I have always felt that I was put in Damon's kid's lives for a reason.
No matter what happens with Damon and me, even if for some reason we don't work out, I hope and pray that I will have had at least a small impact on the kids. I pray that I can instill some values into their lives, about character and integrity, humility, and kindness.
I am FAR from perfect and definitely have much to work on with myself, but I truly hope that I can teach them about Jesus and about how as Christ followers, it's okay and often required to be counter-cultural, to not always go along with things because it's "what everyone else is doing." I hope to teach them that it's okay to be different, that's it's okay if they're not one of the "cool kids". I want them to know and be confident in who they are and in WHOSE they are and to be unapologetically themselves. I want them to be less concerened with being "cool" and trying to fit in and more concerned with following and living by God's truth, with being humble and kind and loving, and never looking down on anyone for what they do or don't have.

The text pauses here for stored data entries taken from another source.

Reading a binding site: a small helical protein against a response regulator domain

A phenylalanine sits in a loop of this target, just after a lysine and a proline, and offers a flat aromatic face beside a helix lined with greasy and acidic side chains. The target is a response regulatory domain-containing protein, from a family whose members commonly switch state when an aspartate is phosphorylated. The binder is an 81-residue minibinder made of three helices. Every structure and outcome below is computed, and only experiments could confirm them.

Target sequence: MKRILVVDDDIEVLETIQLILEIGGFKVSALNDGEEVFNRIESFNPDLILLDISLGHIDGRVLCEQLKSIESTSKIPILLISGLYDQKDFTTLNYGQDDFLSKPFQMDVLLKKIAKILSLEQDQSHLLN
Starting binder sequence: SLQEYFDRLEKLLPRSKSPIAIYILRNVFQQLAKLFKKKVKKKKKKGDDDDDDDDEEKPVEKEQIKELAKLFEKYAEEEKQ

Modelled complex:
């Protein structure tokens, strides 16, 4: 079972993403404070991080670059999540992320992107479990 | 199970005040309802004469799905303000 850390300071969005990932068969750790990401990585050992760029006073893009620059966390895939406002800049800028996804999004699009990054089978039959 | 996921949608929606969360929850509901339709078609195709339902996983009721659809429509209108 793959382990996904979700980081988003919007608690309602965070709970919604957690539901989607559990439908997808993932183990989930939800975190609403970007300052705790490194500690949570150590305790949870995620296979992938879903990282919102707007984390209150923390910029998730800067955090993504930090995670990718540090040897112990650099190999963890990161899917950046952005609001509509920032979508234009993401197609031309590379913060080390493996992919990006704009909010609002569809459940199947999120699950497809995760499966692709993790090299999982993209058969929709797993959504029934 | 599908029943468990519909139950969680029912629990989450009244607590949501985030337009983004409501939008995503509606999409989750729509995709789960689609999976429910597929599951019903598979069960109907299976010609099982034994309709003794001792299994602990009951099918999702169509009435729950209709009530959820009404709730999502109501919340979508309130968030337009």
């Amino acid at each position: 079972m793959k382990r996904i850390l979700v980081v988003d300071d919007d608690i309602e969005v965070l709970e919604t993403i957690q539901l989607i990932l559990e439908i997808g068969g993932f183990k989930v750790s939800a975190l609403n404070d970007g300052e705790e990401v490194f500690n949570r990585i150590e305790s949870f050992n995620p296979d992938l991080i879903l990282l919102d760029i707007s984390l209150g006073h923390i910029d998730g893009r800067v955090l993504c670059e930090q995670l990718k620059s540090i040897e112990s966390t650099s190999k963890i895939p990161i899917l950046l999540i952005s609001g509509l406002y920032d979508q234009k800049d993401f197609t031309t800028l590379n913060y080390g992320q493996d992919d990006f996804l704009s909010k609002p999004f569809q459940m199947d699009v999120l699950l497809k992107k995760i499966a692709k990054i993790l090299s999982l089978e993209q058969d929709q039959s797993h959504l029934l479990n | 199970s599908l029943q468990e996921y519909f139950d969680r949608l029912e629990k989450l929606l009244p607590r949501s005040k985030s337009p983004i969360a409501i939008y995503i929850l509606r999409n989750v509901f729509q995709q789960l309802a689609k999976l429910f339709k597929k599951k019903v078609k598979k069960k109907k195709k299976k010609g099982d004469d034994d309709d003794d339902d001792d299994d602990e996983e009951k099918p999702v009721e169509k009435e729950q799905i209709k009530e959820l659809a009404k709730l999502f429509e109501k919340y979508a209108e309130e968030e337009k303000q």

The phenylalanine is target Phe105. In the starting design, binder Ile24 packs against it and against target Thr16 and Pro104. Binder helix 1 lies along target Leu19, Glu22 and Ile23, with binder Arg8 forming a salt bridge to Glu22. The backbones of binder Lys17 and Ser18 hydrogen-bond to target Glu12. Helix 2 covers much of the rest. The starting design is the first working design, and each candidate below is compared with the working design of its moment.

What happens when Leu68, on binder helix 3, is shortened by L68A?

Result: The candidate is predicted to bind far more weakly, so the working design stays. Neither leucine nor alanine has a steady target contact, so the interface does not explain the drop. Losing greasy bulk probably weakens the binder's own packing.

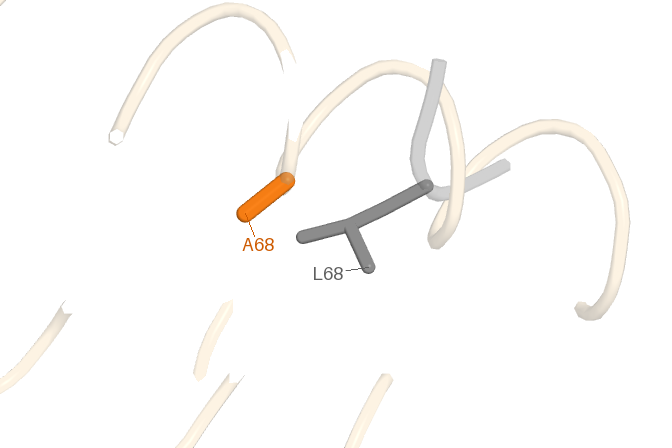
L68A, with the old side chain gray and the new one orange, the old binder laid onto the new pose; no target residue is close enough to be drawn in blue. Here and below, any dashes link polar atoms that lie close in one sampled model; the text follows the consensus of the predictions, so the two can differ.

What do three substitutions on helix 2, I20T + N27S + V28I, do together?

What I pray for them more than anything-more than any worldly success or fame or a good career-is that they will truly know and follow Jesus above all else. I pray that the culture won't sink their claws into them and suck them in with fake promises of love and acceptance and popularity via likes and follows, or by it's distorted view of "truth", and it's focus on all the things that don't matter. I pray that they will mature and grow in faith and Godly wisdom and that they will develop an eternal perspective-one that is about so much more than success, money, and/or looks.

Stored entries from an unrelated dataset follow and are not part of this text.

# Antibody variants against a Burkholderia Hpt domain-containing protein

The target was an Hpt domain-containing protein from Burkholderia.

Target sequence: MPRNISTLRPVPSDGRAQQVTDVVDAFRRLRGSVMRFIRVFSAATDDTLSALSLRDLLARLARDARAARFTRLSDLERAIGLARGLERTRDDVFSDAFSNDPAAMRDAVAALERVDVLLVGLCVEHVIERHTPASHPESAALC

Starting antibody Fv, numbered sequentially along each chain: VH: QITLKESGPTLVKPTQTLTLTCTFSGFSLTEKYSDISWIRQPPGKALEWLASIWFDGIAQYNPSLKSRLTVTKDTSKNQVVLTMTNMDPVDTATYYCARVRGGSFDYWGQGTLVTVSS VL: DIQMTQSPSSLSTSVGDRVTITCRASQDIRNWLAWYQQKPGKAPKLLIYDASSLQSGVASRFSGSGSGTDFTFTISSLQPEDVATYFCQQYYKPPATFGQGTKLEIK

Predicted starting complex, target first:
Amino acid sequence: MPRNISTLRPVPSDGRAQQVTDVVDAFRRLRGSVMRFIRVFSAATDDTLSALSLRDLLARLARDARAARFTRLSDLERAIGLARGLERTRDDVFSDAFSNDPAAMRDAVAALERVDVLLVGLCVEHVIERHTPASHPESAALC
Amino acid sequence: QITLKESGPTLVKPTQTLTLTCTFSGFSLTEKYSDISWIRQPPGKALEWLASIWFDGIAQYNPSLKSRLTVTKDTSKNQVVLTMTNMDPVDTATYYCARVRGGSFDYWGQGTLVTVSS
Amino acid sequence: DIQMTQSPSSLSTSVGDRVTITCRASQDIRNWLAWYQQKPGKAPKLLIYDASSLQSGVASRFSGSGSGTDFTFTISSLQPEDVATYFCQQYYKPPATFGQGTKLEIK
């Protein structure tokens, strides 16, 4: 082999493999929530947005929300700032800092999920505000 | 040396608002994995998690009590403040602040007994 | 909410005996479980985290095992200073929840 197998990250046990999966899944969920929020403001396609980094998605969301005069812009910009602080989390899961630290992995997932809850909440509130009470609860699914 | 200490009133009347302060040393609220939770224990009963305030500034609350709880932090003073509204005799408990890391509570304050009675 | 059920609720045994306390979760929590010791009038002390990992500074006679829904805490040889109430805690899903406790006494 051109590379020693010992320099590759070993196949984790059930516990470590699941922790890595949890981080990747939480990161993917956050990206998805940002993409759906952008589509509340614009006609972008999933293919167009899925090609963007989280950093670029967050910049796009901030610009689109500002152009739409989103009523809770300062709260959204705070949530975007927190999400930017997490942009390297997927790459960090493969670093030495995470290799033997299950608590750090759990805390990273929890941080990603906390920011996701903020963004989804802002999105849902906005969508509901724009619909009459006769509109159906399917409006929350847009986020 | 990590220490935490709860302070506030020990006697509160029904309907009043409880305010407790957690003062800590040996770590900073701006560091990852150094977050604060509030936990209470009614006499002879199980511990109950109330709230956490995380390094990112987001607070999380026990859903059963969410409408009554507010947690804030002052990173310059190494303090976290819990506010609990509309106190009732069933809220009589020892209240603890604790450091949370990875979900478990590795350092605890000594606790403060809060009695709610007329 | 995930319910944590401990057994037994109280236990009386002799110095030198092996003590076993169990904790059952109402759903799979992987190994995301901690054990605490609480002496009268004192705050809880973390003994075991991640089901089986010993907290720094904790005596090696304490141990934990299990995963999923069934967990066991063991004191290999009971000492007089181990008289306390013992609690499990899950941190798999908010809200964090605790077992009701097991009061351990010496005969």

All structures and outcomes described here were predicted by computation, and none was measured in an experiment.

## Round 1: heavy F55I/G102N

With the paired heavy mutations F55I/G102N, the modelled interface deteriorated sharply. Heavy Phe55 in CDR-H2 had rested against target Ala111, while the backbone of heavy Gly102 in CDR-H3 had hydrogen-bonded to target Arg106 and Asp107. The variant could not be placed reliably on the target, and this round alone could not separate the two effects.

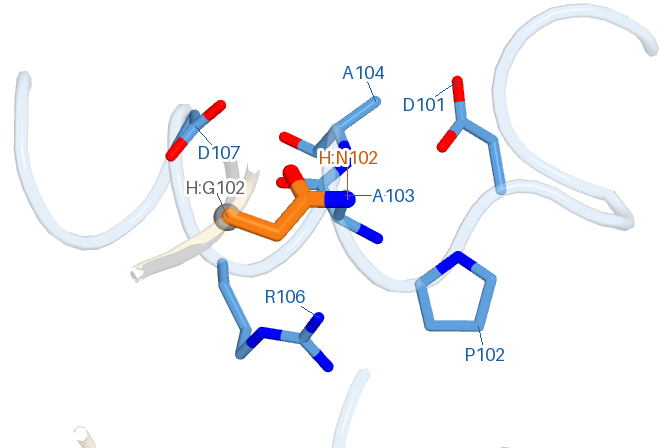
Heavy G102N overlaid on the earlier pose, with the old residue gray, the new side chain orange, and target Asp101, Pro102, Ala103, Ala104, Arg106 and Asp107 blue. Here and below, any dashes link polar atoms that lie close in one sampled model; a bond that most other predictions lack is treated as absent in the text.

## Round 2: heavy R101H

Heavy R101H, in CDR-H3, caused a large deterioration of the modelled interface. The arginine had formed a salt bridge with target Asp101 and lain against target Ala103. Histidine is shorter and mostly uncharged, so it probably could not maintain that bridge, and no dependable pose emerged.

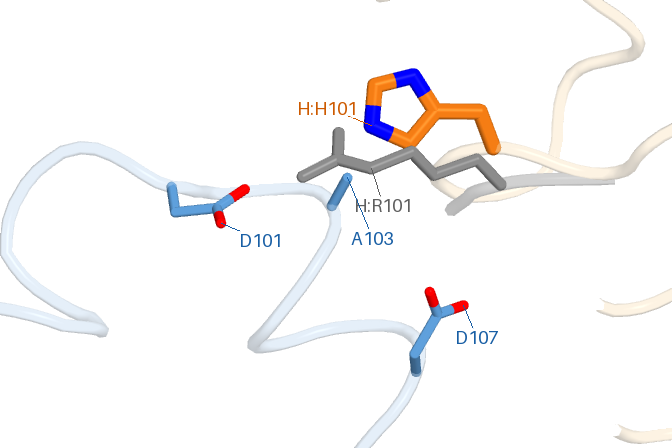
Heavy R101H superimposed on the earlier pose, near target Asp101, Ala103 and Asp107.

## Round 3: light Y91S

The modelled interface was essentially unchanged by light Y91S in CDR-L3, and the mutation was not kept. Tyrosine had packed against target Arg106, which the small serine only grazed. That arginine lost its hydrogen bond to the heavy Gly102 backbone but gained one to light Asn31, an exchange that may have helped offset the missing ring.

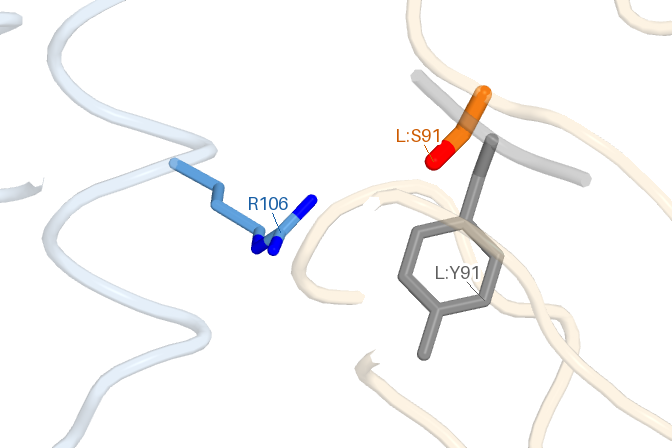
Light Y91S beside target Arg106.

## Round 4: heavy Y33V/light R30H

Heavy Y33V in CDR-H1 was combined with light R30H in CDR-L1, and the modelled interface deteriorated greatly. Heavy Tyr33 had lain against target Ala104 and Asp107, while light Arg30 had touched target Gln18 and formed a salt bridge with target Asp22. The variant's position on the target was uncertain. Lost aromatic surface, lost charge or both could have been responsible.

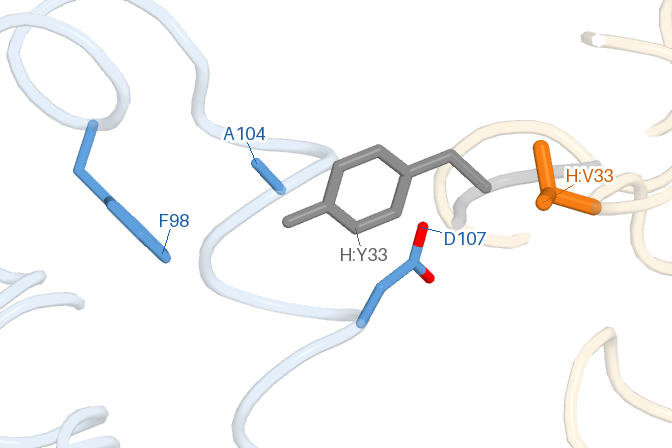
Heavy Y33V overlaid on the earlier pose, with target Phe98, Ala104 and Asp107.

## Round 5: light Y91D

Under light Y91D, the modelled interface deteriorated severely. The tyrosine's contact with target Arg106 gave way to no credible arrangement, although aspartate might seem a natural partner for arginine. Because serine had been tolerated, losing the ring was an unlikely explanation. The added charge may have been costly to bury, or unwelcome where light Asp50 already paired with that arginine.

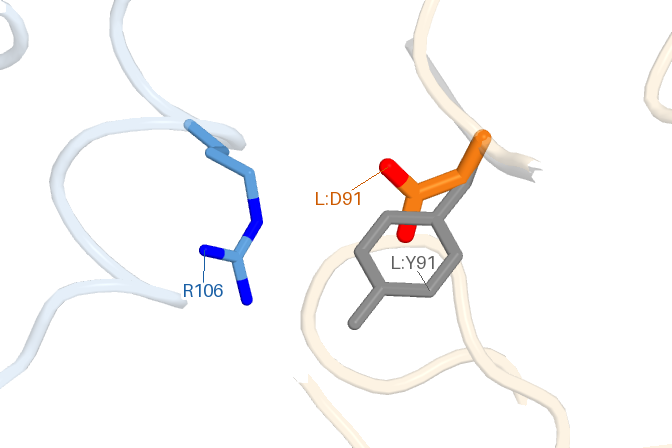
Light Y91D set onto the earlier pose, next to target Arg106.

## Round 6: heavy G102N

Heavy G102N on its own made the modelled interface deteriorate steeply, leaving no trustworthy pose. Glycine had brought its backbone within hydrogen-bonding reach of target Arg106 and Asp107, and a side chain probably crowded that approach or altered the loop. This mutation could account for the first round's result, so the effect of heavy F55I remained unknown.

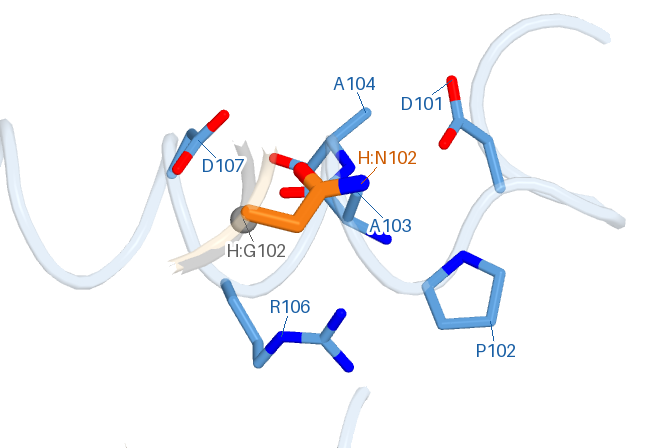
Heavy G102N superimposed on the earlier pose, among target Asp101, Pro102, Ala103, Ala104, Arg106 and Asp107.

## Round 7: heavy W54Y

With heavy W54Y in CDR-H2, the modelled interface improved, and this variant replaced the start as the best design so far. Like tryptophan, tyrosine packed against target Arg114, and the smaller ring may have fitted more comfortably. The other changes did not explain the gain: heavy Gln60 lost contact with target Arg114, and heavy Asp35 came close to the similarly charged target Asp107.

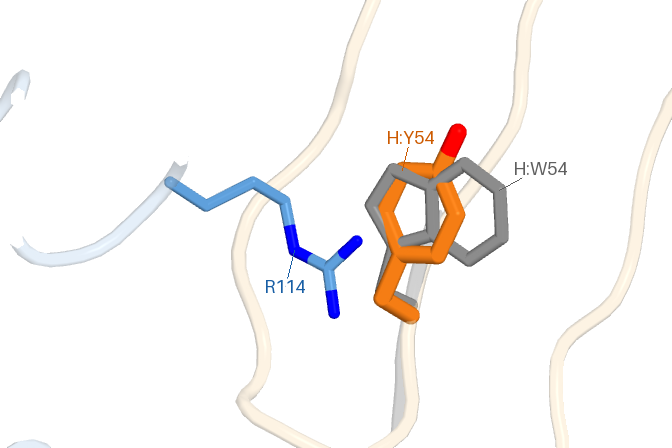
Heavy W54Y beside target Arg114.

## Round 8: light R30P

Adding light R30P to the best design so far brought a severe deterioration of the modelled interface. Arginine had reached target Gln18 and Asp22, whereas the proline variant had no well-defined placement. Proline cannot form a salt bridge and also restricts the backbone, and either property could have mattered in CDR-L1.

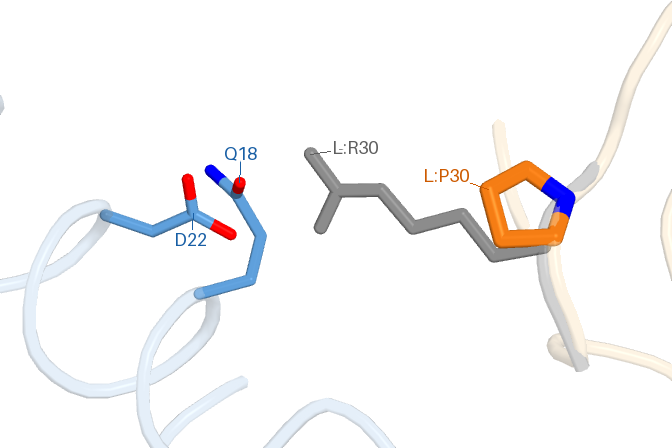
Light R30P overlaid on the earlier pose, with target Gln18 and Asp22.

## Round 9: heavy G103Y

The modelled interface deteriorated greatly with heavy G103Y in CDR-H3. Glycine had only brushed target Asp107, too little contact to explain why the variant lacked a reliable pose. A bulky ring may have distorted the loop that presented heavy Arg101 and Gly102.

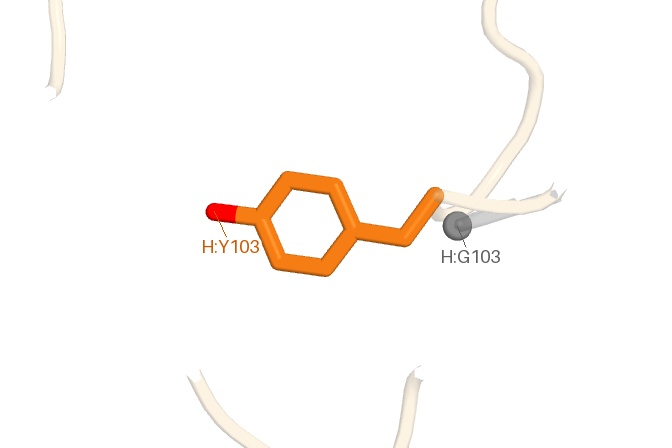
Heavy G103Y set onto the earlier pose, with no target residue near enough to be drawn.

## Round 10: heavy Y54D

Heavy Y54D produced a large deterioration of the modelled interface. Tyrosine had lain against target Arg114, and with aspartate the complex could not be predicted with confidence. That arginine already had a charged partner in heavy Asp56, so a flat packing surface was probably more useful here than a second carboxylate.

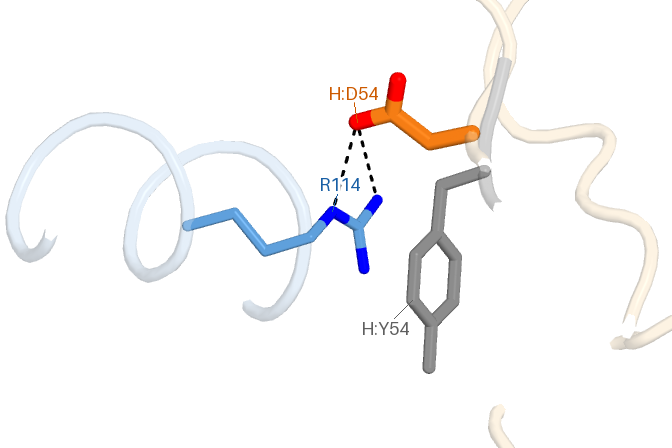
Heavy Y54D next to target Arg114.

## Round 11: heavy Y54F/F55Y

I pray every day that God will continue working in me to be the best I can be for them, in the role that I have in their lives. I pray that He will help me to love them well, and to be an encouragement and support to them. I pray that He will give me wisdom and help me to model these values in their lives, not only with my words but in my actions as well.
I don't know if anything I say registers with them right now or if I just annoy them most of the time(ha!), but I can only do the best I can with the opportunities I'm given and let God work and speak though me. I just hope that something will stick and take root in their hearts for their faith and love for God to grow. If I can even play just a teeny part in that, then I have succeeded.